▶ Listed records
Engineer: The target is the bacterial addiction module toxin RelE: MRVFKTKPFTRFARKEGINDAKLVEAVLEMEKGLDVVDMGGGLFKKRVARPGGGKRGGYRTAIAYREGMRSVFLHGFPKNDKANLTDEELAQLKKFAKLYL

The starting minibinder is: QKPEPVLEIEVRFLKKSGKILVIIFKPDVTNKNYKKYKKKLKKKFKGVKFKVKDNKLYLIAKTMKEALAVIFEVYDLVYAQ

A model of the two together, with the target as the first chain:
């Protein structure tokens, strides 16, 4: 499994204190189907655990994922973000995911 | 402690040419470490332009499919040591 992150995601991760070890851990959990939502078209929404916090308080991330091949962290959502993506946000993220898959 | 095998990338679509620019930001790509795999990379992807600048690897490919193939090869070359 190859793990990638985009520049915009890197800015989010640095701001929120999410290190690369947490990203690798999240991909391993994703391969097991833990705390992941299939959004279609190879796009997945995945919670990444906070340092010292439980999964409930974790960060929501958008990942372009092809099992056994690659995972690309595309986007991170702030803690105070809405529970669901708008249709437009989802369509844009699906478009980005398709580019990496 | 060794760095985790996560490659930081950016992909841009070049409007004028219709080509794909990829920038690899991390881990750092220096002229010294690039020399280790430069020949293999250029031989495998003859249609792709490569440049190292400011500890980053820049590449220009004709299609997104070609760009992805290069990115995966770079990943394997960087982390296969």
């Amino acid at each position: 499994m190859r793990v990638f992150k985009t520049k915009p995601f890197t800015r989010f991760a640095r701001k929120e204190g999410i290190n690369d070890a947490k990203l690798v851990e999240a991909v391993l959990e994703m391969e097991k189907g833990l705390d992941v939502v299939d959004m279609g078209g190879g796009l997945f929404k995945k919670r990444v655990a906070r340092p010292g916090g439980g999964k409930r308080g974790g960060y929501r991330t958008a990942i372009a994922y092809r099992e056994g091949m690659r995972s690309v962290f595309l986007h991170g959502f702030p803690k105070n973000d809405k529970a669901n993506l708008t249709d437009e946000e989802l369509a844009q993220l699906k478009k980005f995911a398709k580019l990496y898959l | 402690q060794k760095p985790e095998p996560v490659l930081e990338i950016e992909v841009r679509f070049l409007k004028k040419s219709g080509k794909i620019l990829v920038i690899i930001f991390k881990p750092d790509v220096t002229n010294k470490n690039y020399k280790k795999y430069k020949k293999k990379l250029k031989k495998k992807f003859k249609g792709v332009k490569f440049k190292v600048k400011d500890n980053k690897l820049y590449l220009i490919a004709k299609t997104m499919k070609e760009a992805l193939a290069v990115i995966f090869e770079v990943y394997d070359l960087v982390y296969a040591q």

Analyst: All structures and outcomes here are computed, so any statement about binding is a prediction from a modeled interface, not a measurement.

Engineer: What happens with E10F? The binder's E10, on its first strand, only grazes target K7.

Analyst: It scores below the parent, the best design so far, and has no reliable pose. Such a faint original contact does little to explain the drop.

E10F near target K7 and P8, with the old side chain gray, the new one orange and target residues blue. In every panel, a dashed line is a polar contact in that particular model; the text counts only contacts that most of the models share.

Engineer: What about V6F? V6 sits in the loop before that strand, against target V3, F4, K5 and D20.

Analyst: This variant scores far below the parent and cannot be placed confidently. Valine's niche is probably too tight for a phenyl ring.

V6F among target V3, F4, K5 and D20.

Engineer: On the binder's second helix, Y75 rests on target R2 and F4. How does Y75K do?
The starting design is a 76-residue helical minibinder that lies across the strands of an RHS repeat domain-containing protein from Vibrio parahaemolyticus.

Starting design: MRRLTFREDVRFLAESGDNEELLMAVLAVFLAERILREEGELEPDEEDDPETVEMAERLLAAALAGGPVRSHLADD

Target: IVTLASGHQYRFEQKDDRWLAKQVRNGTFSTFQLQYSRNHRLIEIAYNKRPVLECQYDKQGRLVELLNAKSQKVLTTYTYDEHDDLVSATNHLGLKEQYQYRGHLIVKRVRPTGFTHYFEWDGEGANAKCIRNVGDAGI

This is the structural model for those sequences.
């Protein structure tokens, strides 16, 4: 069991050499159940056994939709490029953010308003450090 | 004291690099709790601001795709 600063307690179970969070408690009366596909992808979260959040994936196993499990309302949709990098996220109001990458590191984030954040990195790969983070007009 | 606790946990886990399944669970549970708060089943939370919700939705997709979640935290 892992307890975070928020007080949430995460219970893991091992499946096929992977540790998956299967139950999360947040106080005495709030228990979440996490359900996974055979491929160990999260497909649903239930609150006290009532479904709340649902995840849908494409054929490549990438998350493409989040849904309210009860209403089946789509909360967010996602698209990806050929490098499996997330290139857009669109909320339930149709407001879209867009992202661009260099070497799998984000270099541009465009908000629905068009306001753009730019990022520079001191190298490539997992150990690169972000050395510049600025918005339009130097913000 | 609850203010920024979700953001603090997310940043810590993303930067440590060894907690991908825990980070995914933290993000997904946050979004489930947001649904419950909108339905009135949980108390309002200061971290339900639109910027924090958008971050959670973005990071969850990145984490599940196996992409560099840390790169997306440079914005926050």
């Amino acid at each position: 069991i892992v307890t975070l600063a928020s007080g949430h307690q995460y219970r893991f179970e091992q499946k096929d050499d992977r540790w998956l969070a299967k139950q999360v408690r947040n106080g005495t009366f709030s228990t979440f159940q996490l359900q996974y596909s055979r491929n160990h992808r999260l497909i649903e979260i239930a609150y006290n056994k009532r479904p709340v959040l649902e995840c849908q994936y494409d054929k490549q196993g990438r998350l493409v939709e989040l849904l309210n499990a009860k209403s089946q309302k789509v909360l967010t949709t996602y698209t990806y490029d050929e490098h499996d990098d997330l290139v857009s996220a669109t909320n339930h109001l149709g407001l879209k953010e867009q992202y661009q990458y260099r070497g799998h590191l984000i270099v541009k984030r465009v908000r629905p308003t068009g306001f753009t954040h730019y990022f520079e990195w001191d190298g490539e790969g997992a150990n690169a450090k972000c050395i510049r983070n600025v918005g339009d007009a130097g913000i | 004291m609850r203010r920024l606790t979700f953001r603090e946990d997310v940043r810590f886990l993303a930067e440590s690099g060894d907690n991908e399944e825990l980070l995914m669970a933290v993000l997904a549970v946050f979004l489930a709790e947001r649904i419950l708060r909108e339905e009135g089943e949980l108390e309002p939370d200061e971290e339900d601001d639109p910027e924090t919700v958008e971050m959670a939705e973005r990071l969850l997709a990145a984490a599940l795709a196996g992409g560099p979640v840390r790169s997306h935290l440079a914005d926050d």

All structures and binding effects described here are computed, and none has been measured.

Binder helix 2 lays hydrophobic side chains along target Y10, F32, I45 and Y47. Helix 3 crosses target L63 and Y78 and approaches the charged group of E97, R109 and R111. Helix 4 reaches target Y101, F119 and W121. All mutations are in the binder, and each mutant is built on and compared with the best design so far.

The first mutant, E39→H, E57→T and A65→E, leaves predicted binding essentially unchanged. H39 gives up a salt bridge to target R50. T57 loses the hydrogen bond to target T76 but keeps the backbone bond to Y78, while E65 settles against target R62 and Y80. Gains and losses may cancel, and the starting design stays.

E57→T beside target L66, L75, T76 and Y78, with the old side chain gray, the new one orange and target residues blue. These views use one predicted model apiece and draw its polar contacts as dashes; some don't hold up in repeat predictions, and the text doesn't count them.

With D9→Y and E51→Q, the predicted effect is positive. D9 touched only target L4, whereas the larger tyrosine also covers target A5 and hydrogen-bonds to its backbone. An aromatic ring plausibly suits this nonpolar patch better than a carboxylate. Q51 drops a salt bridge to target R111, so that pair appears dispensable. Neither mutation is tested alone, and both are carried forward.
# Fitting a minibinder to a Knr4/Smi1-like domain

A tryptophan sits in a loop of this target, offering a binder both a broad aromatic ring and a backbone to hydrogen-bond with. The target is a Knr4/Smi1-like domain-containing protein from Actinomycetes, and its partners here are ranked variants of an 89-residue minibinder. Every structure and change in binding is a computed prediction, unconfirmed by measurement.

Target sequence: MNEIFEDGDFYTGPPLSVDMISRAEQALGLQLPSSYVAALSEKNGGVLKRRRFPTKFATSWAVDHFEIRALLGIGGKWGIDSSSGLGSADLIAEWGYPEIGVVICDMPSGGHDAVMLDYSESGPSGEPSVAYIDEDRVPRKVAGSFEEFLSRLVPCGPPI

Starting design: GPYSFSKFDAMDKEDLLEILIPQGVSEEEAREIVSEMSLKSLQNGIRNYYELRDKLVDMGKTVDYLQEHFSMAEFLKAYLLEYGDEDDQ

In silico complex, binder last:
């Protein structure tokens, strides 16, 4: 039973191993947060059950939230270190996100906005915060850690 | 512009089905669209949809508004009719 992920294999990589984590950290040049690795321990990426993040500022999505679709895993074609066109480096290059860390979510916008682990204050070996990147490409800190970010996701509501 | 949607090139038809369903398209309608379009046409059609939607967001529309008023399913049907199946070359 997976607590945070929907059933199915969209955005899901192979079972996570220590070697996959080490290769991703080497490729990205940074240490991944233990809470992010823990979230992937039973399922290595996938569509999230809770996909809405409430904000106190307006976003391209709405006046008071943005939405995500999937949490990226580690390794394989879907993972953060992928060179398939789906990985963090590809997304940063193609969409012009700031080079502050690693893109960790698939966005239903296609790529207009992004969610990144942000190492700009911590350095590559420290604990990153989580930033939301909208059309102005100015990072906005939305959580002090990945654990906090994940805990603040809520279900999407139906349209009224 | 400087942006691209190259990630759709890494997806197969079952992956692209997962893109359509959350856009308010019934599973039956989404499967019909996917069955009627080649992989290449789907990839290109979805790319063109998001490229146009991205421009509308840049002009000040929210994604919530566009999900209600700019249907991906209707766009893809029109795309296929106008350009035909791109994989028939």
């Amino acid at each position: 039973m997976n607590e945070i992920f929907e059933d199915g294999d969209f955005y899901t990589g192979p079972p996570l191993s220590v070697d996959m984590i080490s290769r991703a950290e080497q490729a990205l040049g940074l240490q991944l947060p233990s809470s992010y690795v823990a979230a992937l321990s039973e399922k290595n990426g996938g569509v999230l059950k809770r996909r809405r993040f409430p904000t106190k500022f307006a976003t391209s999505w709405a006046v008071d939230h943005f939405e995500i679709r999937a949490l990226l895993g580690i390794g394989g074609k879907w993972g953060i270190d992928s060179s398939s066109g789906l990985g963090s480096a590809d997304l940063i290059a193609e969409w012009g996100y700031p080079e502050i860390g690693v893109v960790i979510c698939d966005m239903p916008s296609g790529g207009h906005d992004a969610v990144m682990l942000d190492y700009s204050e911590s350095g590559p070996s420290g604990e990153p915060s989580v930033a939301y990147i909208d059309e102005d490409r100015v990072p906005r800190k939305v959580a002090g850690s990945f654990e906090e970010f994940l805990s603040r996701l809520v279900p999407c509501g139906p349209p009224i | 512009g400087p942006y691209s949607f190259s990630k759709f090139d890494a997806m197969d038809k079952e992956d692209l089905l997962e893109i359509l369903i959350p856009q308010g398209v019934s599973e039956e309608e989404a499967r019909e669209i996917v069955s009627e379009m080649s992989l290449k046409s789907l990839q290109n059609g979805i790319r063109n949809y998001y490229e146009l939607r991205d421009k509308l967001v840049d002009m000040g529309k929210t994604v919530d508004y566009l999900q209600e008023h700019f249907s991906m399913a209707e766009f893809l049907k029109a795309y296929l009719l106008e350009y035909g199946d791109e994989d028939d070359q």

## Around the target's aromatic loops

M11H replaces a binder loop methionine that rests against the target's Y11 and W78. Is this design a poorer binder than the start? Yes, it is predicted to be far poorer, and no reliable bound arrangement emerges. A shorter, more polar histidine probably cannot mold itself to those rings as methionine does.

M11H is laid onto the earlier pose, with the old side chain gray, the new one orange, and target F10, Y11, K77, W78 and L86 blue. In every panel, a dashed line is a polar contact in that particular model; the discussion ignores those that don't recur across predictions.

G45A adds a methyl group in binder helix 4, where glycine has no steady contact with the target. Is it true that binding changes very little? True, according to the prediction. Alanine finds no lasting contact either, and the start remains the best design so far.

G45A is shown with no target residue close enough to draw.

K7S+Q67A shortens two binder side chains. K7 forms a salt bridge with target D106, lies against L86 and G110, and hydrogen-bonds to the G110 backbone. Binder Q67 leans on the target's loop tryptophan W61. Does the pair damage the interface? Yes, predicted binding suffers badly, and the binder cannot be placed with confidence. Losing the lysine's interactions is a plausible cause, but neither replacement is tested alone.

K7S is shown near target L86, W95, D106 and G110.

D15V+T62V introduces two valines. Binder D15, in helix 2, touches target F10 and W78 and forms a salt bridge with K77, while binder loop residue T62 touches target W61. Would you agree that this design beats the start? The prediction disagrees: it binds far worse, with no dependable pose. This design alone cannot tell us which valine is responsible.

▶ Your task
The answer should contain only the lines from the first line of the entries through the line holding "A model of the", each exactly as written.

▶ Exercise solution
Engineer: The target is the bacterial addiction module toxin RelE: MRVFKTKPFTRFARKEGINDAKLVEAVLEMEKGLDVVDMGGGLFKKRVARPGGGKRGGYRTAIAYREGMRSVFLHGFPKNDKANLTDEELAQLKKFAKLYL

The starting minibinder is: QKPEPVLEIEVRFLKKSGKILVIIFKPDVTNKNYKKYKKKLKKKFKGVKFKVKDNKLYLIAKTMKEALAVIFEVYDLVYAQ

A model of the two together, with the target as the first chain:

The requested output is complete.